Material for this exercise ::
--------------------------------
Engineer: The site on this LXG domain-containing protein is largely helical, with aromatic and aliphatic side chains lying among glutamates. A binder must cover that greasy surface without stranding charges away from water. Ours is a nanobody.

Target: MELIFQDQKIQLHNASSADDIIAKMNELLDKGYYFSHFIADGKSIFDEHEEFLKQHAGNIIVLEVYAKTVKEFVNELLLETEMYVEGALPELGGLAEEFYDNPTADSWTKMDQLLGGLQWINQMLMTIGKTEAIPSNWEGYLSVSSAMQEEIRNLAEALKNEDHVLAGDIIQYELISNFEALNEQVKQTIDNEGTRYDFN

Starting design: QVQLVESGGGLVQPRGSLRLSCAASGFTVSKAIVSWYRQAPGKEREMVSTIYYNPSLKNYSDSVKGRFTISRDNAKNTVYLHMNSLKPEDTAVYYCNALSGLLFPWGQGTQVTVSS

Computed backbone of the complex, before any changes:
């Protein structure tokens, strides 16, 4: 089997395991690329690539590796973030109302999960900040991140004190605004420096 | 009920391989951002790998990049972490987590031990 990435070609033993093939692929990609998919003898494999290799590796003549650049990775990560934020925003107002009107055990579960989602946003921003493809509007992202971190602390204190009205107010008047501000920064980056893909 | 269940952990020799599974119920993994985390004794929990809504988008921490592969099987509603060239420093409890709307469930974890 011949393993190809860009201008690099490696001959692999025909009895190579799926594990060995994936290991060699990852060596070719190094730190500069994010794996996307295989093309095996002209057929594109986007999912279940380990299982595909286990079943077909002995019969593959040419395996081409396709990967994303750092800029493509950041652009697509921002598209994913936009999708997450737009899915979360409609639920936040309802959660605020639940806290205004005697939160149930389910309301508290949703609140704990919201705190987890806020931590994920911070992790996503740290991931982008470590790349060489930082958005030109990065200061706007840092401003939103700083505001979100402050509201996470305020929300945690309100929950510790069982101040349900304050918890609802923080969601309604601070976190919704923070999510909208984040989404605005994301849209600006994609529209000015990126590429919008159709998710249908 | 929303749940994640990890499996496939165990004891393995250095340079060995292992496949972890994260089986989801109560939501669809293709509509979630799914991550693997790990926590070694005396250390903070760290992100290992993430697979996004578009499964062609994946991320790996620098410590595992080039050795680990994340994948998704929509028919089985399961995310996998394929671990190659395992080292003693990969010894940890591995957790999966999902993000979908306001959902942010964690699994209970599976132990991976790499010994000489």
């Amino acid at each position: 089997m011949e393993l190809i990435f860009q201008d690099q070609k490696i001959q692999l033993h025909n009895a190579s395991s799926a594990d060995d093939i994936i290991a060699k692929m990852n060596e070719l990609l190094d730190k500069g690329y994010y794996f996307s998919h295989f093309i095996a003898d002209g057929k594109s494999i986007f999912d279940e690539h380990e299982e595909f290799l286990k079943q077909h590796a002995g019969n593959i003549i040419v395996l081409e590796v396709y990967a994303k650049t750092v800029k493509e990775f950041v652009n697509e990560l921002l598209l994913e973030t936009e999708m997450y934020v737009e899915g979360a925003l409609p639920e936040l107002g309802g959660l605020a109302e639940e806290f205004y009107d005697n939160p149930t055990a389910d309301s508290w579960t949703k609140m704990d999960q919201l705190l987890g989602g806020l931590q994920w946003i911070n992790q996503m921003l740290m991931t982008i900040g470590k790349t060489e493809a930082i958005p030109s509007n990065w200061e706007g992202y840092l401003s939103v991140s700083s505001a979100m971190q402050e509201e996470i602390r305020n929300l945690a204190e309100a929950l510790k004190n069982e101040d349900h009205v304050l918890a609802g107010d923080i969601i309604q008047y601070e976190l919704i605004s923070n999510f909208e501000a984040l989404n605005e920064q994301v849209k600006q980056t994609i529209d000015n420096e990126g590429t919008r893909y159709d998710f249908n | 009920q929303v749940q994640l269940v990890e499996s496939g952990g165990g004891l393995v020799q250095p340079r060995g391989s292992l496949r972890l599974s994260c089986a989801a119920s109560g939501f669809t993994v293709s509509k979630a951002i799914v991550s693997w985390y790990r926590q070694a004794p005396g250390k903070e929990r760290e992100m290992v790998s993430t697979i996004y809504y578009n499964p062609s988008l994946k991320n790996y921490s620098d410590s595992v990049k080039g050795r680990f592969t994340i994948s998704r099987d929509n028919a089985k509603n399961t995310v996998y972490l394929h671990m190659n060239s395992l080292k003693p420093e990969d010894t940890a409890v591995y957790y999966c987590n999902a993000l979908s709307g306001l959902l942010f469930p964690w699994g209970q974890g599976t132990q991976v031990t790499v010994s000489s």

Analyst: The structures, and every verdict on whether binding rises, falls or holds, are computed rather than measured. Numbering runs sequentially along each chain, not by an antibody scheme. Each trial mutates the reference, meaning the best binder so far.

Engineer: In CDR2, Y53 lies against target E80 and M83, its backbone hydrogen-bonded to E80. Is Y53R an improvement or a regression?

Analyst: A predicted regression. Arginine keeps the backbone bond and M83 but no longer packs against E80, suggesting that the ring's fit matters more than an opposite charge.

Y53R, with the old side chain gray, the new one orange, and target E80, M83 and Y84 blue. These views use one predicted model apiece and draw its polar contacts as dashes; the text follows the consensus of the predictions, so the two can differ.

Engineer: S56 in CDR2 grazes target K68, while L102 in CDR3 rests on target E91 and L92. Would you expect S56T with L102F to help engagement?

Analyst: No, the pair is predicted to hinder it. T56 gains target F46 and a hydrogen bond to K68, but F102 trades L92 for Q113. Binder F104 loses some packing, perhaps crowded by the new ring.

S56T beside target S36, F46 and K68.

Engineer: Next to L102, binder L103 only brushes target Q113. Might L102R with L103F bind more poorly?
--------------------------------
Action item ::
Output the data in full, precisely as it appears above.

Response box ::
Engineer: The site on this LXG domain-containing protein is largely helical, with aromatic and aliphatic side chains lying among glutamates. A binder must cover that greasy surface without stranding charges away from water. Ours is a nanobody.

Target: MELIFQDQKIQLHNASSADDIIAKMNELLDKGYYFSHFIADGKSIFDEHEEFLKQHAGNIIVLEVYAKTVKEFVNELLLETEMYVEGALPELGGLAEEFYDNPTADSWTKMDQLLGGLQWINQMLMTIGKTEAIPSNWEGYLSVSSAMQEEIRNLAEALKNEDHVLAGDIIQYELISNFEALNEQVKQTIDNEGTRYDFN

Starting design: QVQLVESGGGLVQPRGSLRLSCAASGFTVSKAIVSWYRQAPGKEREMVSTIYYNPSLKNYSDSVKGRFTISRDNAKNTVYLHMNSLKPEDTAVYYCNALSGLLFPWGQGTQVTVSS

Computed backbone of the complex, before any changes:
């Protein structure tokens, strides 16, 4: 089997395991690329690539590796973030109302999960900040991140004190605004420096 | 009920391989951002790998990049972490987590031990 990435070609033993093939692929990609998919003898494999290799590796003549650049990775990560934020925003107002009107055990579960989602946003921003493809509007992202971190602390204190009205107010008047501000920064980056893909 | 269940952990020799599974119920993994985390004794929990809504988008921490592969099987509603060239420093409890709307469930974890 011949393993190809860009201008690099490696001959692999025909009895190579799926594990060995994936290991060699990852060596070719190094730190500069994010794996996307295989093309095996002209057929594109986007999912279940380990299982595909286990079943077909002995019969593959040419395996081409396709990967994303750092800029493509950041652009697509921002598209994913936009999708997450737009899915979360409609639920936040309802959660605020639940806290205004005697939160149930389910309301508290949703609140704990919201705190987890806020931590994920911070992790996503740290991931982008470590790349060489930082958005030109990065200061706007840092401003939103700083505001979100402050509201996470305020929300945690309100929950510790069982101040349900304050918890609802923080969601309604601070976190919704923070999510909208984040989404605005994301849209600006994609529209000015990126590429919008159709998710249908 | 929303749940994640990890499996496939165990004891393995250095340079060995292992496949972890994260089986989801109560939501669809293709509509979630799914991550693997790990926590070694005396250390903070760290992100290992993430697979996004578009499964062609994946991320790996620098410590595992080039050795680990994340994948998704929509028919089985399961995310996998394929671990190659395992080292003693990969010894940890591995957790999966999902993000979908306001959902942010964690699994209970599976132990991976790499010994000489």
């Amino acid at each position: 089997m011949e393993l190809i990435f860009q201008d690099q070609k490696i001959q692999l033993h025909n009895a190579s395991s799926a594990d060995d093939i994936i290991a060699k692929m990852n060596e070719l990609l190094d730190k500069g690329y994010y794996f996307s998919h295989f093309i095996a003898d002209g057929k594109s494999i986007f999912d279940e690539h380990e299982e595909f290799l286990k079943q077909h590796a002995g019969n593959i003549i040419v395996l081409e590796v396709y990967a994303k650049t750092v800029k493509e990775f950041v652009n697509e990560l921002l598209l994913e973030t936009e999708m997450y934020v737009e899915g979360a925003l409609p639920e936040l107002g309802g959660l605020a109302e639940e806290f205004y009107d005697n939160p149930t055990a389910d309301s508290w579960t949703k609140m704990d999960q919201l705190l987890g989602g806020l931590q994920w946003i911070n992790q996503m921003l740290m991931t982008i900040g470590k790349t060489e493809a930082i958005p030109s509007n990065w200061e706007g992202y840092l401003s939103v991140s700083s505001a979100m971190q402050e509201e996470i602390r305020n929300l945690a204190e309100a929950l510790k004190n069982e101040d349900h009205v304050l918890a609802g107010d923080i969601i309604q008047y601070e976190l919704i605004s923070n999510f909208e501000a984040l989404n605005e920064q994301v849209k600006q980056t994609i529209d000015n420096e990126g590429t919008r893909y159709d998710f249908n | 009920q929303v749940q994640l269940v990890e499996s496939g952990g165990g004891l393995v020799q250095p340079r060995g391989s292992l496949r972890l599974s994260c089986a989801a119920s109560g939501f669809t993994v293709s509509k979630a951002i799914v991550s693997w985390y790990r926590q070694a004794p005396g250390k903070e929990r760290e992100m290992v790998s993430t697979i996004y809504y578009n499964p062609s988008l994946k991320n790996y921490s620098d410590s595992v990049k080039g050795r680990f592969t994340i994948s998704r099987d929509n028919a089985k509603n399961t995310v996998y972490l394929h671990m190659n060239s395992l080292k003693p420093e990969d010894t940890a409890v591995y957790y999966c987590n999902a993000l979908s709307g306001l959902l942010f469930p964690w699994g209970q974890g599976t132990q991976v031990t790499v010994s000489s």

Analyst: The structures, and every verdict on whether binding rises, falls or holds, are computed rather than measured. Numbering runs sequentially along each chain, not by an antibody scheme. Each trial mutates the reference, meaning the best binder so far.

Engineer: In CDR2, Y53 lies against target E80 and M83, its backbone hydrogen-bonded to E80. Is Y53R an improvement or a regression?

Analyst: A predicted regression. Arginine keeps the backbone bond and M83 but no longer packs against E80, suggesting that the ring's fit matters more than an opposite charge.

Y53R, with the old side chain gray, the new one orange, and target E80, M83 and Y84 blue. These views use one predicted model apiece and draw its polar contacts as dashes; the text follows the consensus of the predictions, so the two can differ.

Engineer: S56 in CDR2 grazes target K68, while L102 in CDR3 rests on target E91 and L92. Would you expect S56T with L102F to help engagement?

Analyst: No, the pair is predicted to hinder it. T56 gains target F46 and a hydrogen bond to K68, but F102 trades L92 for Q113. Binder F104 loses some packing, perhaps crowded by the new ring.

S56T beside target S36, F46 and K68.

Engineer: Next to L102, binder L103 only brushes target Q113. Might L102R with L103F bind more poorly?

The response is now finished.